10. Why are antibody tests important?
To end the pandemic, we need to build up our collective immunity. It’s unclear how long protection against reinfection lasts for people who’ve recovered from a SARS-CoV-2 infection or how long the immunity provided by Covid vaccines will last, especially in the face of new viral variants. While the earliest SARS-CoV-2 antibody tests indicated whether someone had any protection against the virus, more recent versions actually quantify the level of antibodies — and, used repeatedly, can show if levels are dropping. That could help determine who needs to receive a booster shot of a vaccine at some point. For scientists and policy makers, antibody tests are also a powerful tool to understand how widely the virus has spread in a region, which can shine light on which public health measures have worked and which haven’t. And for individuals who never tested positive for the virus but think they may have had it, these tests provide a way to look back to see if they may have some protection — even if they haven’t been vaccinated.

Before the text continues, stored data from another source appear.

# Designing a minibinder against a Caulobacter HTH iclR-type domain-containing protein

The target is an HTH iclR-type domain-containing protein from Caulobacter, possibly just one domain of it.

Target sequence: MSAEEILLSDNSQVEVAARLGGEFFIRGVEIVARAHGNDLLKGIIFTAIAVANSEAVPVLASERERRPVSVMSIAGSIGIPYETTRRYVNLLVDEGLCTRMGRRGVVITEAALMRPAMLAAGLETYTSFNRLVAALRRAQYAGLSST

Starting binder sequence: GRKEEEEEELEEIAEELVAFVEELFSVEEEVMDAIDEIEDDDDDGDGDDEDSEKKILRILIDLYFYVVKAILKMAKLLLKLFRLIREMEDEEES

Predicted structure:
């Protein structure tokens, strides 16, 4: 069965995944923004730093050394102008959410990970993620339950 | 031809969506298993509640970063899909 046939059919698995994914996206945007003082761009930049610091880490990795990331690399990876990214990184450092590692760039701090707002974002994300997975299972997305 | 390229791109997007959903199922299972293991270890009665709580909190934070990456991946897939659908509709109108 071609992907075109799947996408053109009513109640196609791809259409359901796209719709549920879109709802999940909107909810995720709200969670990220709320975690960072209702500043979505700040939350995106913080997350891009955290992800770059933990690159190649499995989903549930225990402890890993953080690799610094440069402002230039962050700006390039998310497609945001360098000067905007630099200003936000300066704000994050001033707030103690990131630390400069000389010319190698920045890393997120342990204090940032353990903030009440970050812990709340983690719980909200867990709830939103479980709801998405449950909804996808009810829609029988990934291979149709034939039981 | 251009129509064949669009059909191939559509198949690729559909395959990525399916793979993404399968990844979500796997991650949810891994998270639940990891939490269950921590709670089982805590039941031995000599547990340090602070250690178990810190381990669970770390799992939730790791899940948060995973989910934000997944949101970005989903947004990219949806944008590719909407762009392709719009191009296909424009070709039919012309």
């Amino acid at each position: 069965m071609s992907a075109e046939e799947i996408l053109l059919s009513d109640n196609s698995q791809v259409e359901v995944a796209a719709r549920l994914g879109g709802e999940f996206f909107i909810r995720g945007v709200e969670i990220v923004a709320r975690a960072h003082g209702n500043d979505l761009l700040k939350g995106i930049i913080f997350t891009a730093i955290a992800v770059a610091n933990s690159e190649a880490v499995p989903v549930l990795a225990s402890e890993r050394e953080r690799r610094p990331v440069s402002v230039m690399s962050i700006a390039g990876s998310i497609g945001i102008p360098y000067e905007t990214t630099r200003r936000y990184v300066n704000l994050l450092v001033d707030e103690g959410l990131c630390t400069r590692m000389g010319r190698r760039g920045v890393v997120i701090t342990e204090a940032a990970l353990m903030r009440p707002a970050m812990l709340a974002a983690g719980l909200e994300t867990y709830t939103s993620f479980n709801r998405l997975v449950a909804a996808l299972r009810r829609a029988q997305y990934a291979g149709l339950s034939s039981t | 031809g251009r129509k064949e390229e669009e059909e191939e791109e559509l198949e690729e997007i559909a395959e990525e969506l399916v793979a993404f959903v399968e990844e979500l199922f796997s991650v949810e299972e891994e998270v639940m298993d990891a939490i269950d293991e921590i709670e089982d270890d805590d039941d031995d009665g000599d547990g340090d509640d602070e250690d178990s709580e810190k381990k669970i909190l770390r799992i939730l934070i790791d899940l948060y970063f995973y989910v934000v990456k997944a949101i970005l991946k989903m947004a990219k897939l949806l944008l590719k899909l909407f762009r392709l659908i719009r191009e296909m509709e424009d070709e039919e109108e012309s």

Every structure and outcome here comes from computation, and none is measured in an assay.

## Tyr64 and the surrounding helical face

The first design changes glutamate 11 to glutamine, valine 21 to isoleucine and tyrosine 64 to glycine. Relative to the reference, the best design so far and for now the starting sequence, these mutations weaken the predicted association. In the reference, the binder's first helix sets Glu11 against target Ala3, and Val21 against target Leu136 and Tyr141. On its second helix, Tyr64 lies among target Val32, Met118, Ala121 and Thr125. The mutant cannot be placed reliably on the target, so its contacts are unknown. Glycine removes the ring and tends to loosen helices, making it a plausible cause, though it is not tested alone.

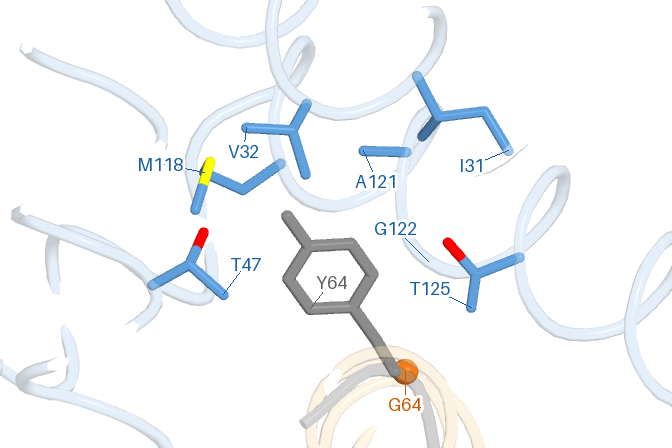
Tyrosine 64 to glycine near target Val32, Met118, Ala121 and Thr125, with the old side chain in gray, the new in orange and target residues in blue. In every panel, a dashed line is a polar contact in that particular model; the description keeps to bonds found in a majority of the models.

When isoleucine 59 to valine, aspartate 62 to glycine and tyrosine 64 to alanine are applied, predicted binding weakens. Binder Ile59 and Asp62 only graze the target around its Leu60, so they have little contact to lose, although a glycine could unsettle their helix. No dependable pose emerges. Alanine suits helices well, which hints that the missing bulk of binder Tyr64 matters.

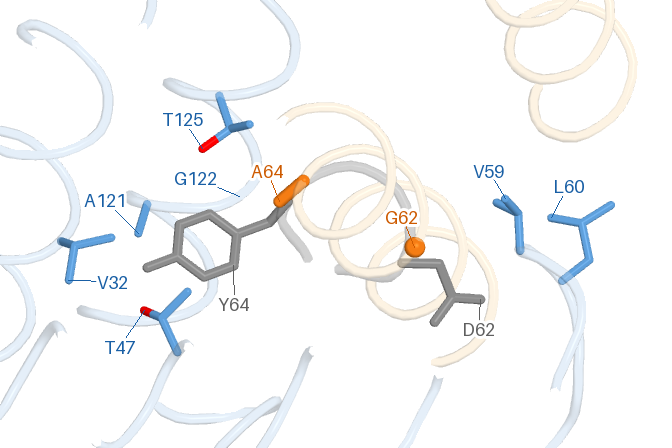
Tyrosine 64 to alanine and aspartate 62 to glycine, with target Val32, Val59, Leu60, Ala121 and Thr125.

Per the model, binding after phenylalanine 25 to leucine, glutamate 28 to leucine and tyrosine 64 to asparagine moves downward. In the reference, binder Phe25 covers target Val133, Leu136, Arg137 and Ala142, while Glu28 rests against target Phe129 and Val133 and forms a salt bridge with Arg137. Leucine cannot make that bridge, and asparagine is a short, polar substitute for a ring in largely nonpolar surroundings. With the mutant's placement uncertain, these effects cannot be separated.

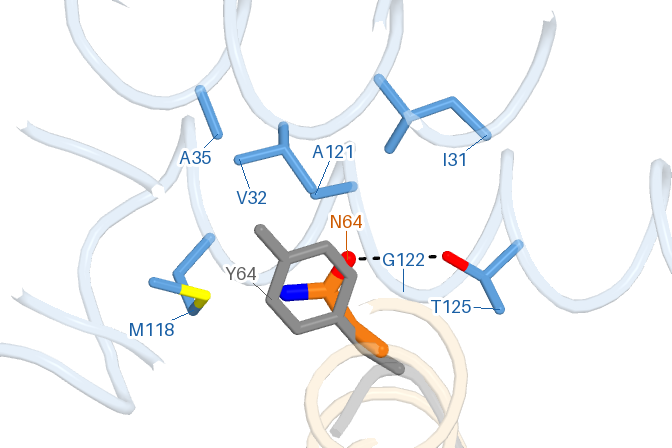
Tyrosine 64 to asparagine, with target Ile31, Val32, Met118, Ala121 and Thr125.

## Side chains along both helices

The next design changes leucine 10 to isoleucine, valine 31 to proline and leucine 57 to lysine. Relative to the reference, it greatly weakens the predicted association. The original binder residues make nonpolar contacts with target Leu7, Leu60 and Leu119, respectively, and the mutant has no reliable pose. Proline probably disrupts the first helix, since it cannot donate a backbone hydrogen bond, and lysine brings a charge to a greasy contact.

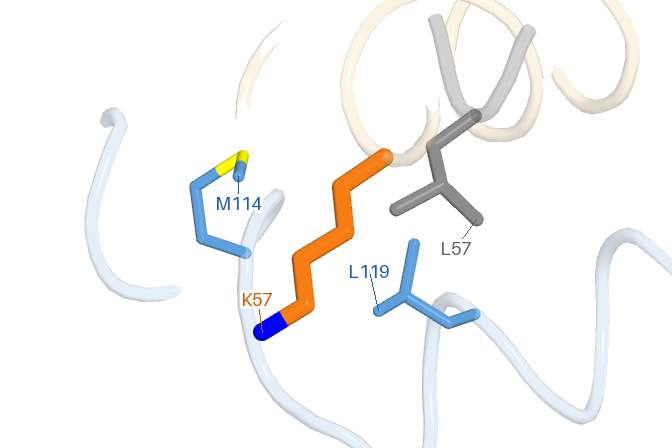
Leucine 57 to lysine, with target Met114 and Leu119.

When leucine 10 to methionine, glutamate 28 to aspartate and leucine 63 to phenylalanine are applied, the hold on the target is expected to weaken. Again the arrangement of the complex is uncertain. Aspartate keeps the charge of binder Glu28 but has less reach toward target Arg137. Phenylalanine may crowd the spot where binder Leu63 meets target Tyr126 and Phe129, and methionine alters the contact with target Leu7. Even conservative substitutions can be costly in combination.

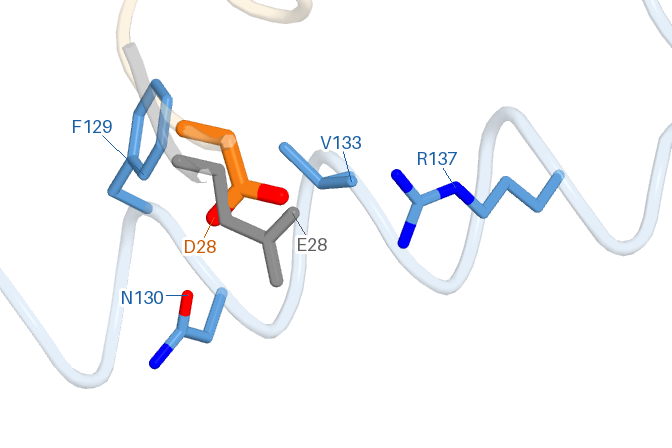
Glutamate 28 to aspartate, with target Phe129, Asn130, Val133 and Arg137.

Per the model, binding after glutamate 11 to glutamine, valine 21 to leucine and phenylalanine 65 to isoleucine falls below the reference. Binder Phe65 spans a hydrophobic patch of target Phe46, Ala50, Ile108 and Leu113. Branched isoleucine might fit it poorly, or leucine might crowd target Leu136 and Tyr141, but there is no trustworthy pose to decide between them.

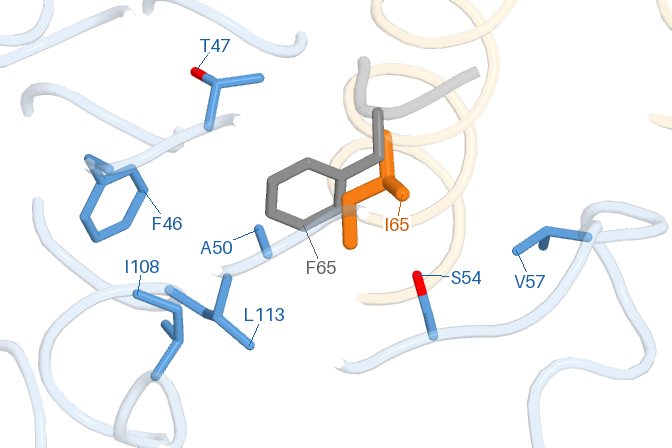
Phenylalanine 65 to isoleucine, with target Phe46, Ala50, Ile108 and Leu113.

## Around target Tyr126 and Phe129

11. What are the drawbacks?
Scientists are still investigating what level of antibodies is needed for someone to be protected against future SARS-CoV-2 infection — a factor that could play into how often people receive booster shots one day. Nor is it clear how much T cells, another weapon in the immune system, can provide protection if antibody levels drop. But that could begin to change, as tests designed to detect T cells against the coronavirus are starting to become more widely available.